*ASSIGNMENT*
Transcribe exactly everything in the data below from the line containing "## Position 55" down to the line containing "Q: T55 in CDR2", both lines included and nothing further.

════════════════════

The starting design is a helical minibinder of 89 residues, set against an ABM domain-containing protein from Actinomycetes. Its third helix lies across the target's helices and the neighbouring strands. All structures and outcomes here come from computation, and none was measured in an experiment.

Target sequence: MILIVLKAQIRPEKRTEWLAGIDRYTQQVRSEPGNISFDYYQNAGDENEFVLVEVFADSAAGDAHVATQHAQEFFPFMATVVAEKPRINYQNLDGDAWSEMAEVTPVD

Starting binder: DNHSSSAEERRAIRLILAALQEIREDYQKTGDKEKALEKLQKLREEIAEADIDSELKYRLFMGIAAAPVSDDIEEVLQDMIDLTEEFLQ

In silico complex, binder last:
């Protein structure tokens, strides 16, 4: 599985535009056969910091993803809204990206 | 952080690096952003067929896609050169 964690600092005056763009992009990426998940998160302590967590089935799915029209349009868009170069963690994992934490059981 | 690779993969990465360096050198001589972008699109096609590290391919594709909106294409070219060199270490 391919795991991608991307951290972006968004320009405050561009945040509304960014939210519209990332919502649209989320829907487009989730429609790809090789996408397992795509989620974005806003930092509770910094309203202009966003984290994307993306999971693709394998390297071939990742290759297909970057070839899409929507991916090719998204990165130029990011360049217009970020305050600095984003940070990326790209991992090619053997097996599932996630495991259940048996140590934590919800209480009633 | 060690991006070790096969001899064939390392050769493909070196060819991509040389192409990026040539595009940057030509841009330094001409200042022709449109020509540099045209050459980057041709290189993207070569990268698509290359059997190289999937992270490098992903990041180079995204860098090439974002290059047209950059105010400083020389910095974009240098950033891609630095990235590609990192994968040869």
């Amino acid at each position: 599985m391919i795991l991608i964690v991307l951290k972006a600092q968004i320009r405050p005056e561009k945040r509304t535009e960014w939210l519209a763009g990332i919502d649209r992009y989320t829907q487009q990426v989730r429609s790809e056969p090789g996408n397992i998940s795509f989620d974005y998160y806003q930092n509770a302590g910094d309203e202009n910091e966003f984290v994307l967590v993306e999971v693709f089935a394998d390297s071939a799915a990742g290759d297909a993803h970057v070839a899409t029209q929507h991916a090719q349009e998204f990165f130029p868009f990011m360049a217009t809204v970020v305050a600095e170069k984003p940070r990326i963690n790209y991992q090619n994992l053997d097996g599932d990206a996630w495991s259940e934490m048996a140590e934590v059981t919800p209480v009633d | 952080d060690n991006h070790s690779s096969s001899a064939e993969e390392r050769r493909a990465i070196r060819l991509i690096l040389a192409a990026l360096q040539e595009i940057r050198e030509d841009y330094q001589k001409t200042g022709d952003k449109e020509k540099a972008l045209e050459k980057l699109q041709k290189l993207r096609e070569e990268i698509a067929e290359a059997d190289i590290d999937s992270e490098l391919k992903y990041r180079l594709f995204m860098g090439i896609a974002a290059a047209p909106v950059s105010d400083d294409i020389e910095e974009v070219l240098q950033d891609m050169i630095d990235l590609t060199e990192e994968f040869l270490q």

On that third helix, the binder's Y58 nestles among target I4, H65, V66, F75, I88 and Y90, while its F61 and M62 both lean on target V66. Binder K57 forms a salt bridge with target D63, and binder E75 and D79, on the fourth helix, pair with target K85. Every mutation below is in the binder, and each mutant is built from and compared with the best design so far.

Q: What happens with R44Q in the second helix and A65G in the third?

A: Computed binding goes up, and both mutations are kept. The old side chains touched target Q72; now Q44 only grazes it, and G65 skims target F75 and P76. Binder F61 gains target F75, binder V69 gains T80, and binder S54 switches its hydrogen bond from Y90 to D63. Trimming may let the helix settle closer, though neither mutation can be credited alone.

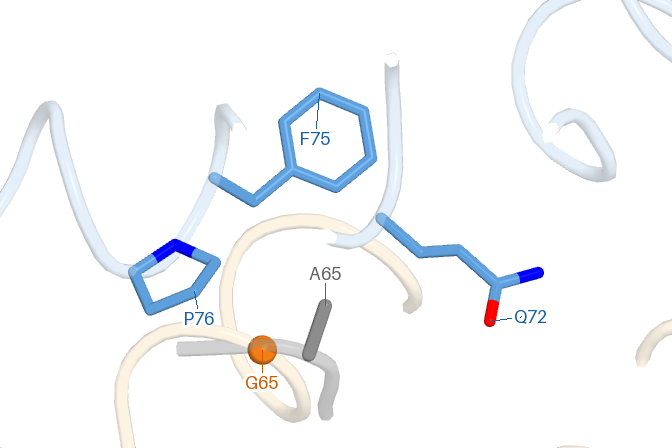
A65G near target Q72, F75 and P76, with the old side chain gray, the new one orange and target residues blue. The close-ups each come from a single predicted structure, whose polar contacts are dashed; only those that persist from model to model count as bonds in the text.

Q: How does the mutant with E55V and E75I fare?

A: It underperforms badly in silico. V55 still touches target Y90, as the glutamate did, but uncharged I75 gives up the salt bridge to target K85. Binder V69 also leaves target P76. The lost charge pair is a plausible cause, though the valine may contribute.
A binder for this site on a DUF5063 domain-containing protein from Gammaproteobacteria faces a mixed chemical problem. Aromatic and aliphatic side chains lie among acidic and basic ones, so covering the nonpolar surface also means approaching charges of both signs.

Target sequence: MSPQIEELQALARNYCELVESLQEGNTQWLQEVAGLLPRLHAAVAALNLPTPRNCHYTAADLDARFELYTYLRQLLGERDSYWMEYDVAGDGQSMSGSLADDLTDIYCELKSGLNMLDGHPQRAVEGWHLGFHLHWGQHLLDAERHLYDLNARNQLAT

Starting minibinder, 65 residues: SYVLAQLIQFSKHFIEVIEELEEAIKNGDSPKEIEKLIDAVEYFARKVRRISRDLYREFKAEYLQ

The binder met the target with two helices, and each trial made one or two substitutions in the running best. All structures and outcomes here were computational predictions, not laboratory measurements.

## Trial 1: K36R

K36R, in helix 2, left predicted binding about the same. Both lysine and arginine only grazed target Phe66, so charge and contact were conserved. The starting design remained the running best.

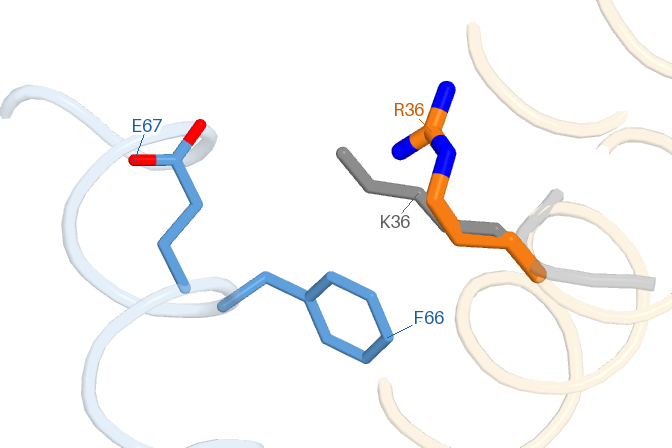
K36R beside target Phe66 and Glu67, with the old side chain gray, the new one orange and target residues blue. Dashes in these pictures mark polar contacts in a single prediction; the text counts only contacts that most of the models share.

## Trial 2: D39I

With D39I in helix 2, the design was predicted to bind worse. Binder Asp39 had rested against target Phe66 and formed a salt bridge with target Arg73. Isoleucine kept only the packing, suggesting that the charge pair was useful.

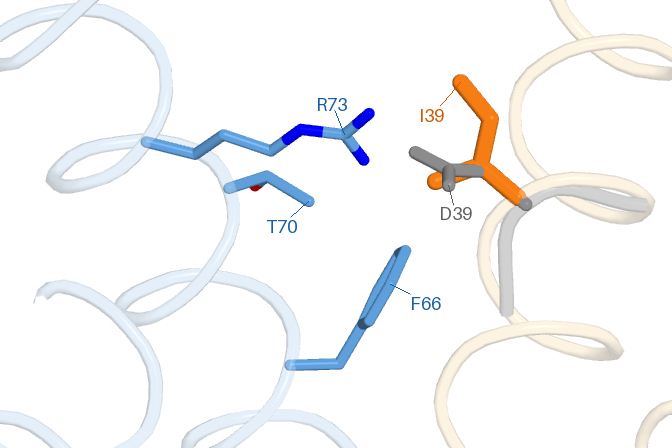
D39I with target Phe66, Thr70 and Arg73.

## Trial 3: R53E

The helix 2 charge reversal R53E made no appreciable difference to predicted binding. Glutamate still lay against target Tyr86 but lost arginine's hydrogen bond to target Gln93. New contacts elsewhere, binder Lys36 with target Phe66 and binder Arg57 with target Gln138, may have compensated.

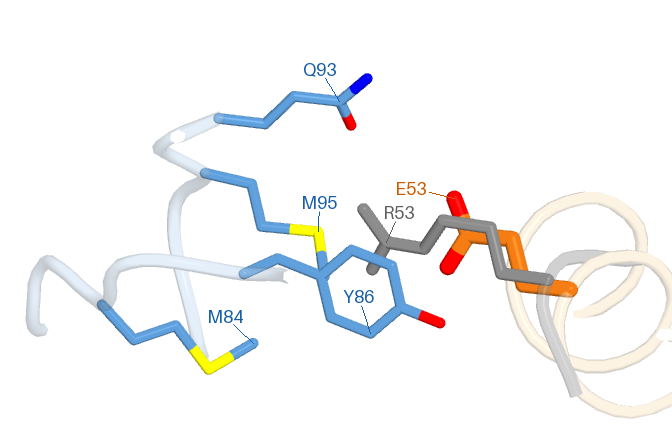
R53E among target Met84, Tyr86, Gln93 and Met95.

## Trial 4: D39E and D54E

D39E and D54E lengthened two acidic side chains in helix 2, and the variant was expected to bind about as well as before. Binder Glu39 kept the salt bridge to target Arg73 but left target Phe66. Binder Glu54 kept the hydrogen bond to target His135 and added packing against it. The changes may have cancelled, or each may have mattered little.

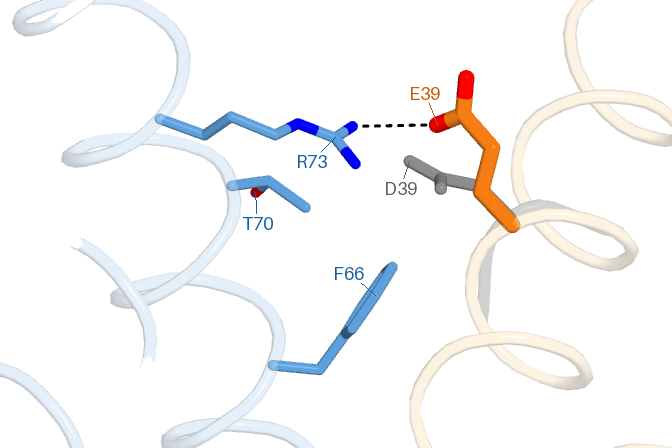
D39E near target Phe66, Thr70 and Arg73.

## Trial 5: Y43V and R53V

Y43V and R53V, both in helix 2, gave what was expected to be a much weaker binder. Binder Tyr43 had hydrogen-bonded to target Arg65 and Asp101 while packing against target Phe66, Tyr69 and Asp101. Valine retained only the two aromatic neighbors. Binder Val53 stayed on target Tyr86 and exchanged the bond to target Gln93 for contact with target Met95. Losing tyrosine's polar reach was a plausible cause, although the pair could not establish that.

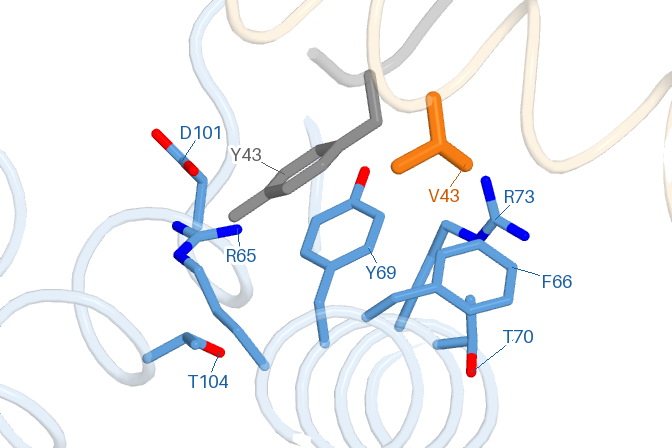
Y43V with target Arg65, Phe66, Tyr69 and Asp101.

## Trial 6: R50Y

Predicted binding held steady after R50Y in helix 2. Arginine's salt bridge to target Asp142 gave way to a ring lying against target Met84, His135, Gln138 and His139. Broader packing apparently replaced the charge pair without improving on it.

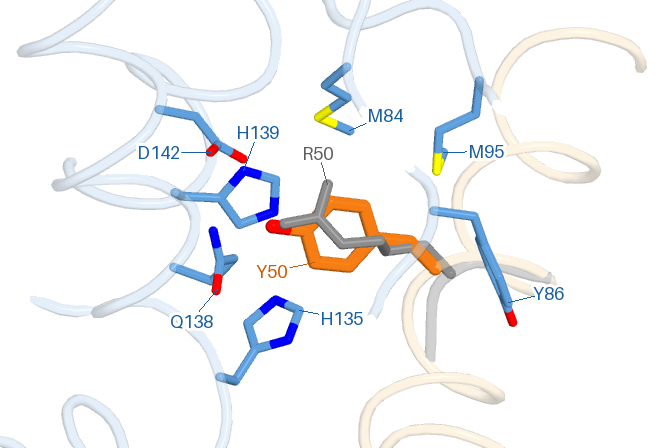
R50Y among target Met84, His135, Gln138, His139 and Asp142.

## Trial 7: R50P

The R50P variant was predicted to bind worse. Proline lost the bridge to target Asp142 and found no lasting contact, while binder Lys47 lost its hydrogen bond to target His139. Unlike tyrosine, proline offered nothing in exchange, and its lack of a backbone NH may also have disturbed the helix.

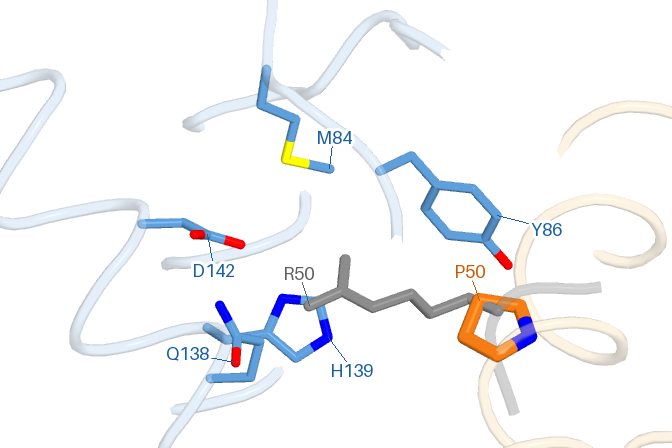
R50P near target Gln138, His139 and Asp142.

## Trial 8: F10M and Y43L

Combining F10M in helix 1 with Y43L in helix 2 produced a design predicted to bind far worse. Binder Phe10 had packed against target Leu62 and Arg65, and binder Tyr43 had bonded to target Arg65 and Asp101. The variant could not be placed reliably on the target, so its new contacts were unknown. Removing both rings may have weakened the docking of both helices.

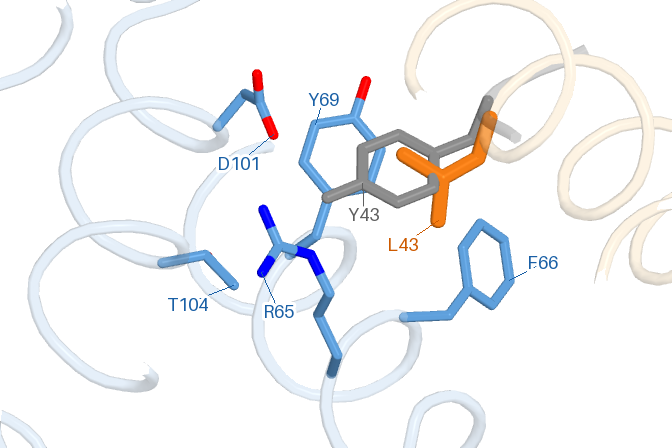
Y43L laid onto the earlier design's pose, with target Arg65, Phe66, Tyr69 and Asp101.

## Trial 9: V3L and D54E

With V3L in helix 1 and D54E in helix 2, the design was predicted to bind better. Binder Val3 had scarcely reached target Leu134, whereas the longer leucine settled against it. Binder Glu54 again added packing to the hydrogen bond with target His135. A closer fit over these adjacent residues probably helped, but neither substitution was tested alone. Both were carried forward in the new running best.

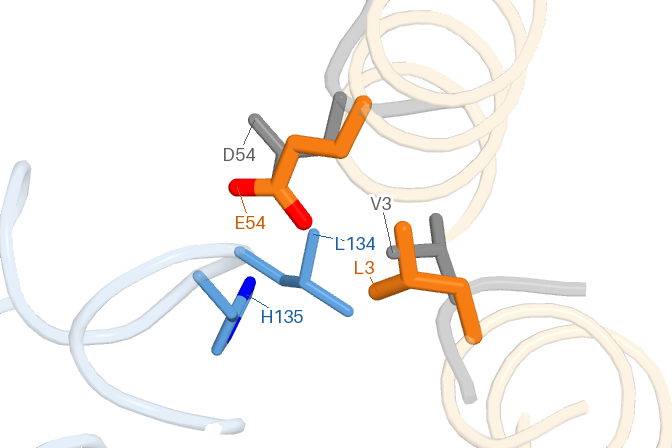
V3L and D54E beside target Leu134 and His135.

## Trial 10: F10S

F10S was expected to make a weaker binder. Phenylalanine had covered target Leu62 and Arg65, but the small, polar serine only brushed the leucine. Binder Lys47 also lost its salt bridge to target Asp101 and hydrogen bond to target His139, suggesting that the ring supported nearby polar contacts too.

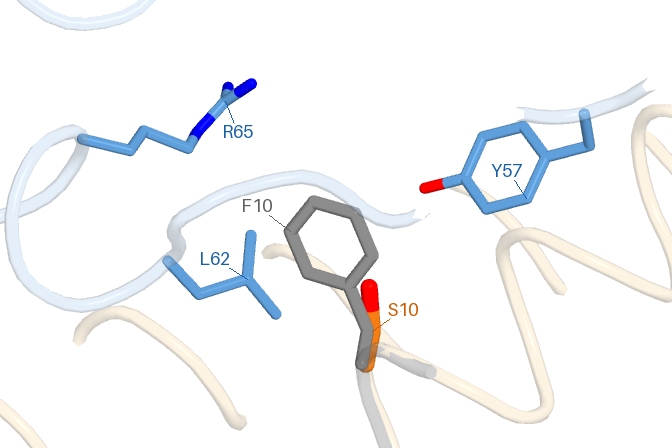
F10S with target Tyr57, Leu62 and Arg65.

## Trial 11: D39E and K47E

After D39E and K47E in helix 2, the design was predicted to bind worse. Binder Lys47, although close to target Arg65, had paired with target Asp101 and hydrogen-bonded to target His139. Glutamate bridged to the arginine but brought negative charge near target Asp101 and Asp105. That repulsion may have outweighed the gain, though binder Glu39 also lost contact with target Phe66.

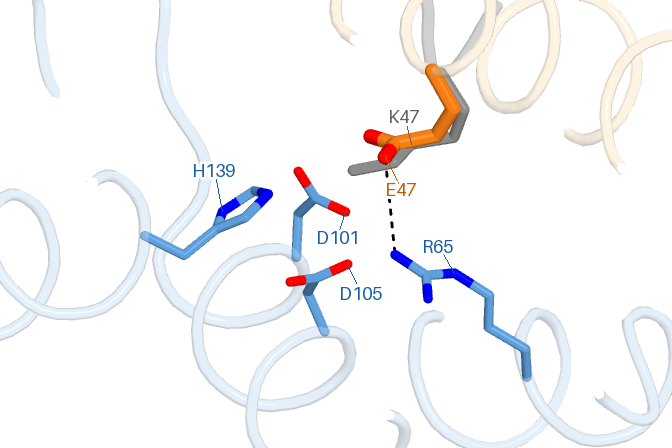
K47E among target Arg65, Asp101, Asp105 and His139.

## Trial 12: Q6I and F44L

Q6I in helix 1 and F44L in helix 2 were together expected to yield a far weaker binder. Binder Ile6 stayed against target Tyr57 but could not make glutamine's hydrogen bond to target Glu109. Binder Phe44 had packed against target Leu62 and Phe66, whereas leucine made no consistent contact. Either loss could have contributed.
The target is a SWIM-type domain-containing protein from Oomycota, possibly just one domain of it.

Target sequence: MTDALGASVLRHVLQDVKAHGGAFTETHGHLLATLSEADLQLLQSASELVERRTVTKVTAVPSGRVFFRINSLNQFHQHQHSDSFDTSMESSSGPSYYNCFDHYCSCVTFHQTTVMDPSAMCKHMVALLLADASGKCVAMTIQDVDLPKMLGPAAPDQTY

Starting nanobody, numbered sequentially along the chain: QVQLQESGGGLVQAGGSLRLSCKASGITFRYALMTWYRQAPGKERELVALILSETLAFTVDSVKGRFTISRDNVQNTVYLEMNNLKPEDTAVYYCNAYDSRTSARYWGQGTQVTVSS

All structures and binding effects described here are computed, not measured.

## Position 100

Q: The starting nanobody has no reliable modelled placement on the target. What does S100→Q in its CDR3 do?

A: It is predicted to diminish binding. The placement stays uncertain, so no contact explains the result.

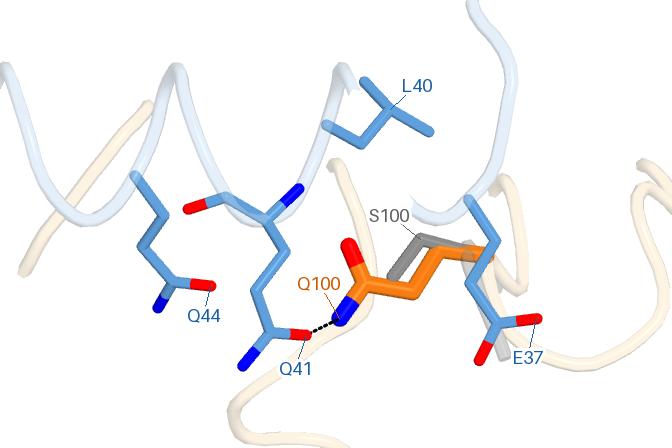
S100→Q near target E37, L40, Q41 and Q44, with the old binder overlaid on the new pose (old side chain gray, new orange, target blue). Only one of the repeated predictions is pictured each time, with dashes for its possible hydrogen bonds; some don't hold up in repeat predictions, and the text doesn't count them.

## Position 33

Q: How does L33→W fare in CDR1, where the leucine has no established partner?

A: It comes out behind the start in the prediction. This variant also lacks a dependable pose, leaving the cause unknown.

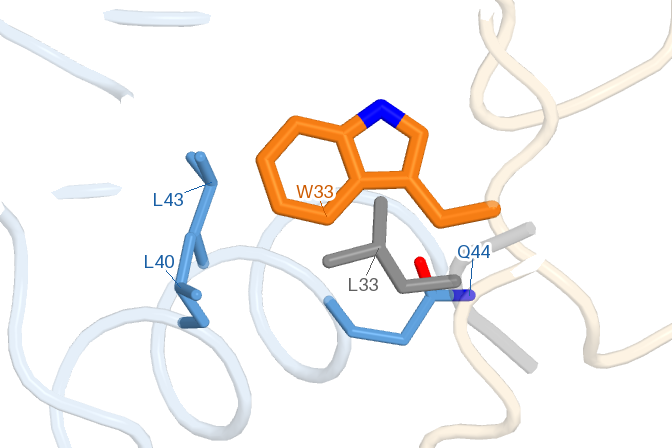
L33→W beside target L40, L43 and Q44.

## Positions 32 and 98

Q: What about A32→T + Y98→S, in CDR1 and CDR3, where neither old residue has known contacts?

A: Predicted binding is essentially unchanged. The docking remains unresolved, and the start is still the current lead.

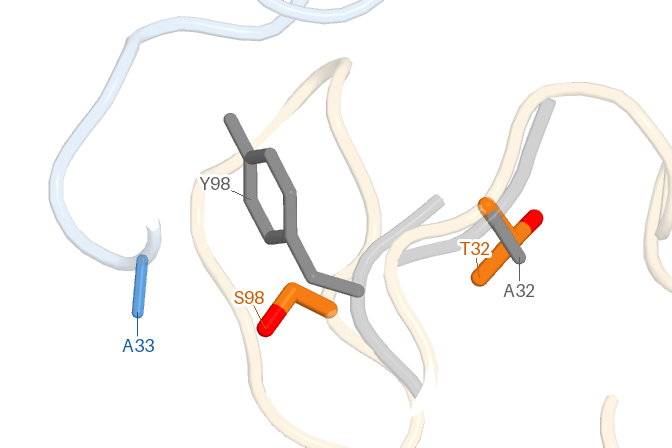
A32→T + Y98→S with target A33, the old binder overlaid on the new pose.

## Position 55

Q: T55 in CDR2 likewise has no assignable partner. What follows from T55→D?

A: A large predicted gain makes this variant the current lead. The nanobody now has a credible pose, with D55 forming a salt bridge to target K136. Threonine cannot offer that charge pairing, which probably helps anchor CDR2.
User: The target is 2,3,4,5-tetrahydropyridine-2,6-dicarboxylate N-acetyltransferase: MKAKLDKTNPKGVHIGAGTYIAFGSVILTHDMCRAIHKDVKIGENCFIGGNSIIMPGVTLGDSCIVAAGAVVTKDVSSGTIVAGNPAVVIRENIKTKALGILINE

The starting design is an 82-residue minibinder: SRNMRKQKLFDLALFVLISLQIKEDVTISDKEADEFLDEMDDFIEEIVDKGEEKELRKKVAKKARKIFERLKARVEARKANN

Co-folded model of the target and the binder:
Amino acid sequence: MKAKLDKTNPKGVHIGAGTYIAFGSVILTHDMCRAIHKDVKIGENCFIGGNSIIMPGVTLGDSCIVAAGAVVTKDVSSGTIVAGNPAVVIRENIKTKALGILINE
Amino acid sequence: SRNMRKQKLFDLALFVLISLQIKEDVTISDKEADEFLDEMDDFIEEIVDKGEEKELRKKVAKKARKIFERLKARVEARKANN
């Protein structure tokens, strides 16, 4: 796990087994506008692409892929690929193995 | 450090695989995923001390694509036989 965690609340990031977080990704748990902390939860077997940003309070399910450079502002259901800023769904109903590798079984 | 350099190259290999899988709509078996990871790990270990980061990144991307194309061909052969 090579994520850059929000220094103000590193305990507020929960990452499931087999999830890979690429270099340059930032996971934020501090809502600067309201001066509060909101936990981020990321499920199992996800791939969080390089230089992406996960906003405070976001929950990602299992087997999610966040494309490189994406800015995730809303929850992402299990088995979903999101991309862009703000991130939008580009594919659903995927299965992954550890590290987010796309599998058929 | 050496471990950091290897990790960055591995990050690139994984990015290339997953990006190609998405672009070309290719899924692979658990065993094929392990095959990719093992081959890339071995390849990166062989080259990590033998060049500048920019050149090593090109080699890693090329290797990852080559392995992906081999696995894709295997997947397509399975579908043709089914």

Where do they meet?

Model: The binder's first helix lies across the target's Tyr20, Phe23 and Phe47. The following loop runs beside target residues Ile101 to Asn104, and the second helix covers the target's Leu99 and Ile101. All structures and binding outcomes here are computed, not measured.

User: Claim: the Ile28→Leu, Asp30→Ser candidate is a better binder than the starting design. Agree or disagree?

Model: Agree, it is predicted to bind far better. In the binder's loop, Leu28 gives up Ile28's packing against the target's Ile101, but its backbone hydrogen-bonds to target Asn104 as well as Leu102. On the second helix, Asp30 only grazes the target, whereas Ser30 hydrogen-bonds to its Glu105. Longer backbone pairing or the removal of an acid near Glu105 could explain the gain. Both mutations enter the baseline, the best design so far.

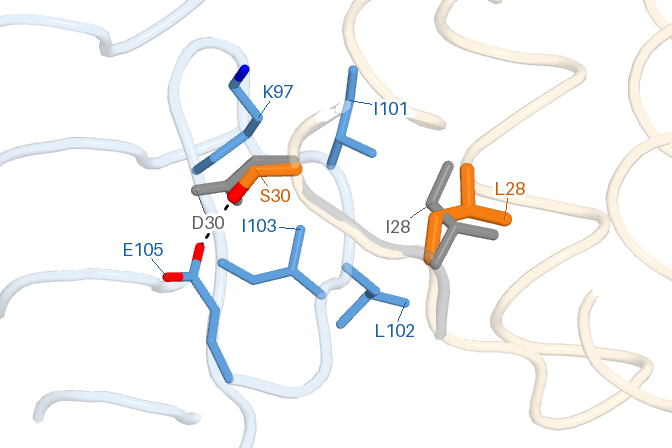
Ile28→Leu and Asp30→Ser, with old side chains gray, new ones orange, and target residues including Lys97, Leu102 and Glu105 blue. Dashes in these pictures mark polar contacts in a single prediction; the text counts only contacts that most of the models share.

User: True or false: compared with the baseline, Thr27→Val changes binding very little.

════════════════════

*ANSWER SECTION*
## Position 55

Q: T55 in CDR2 likewise has no assignable partner. What follows from T55→D?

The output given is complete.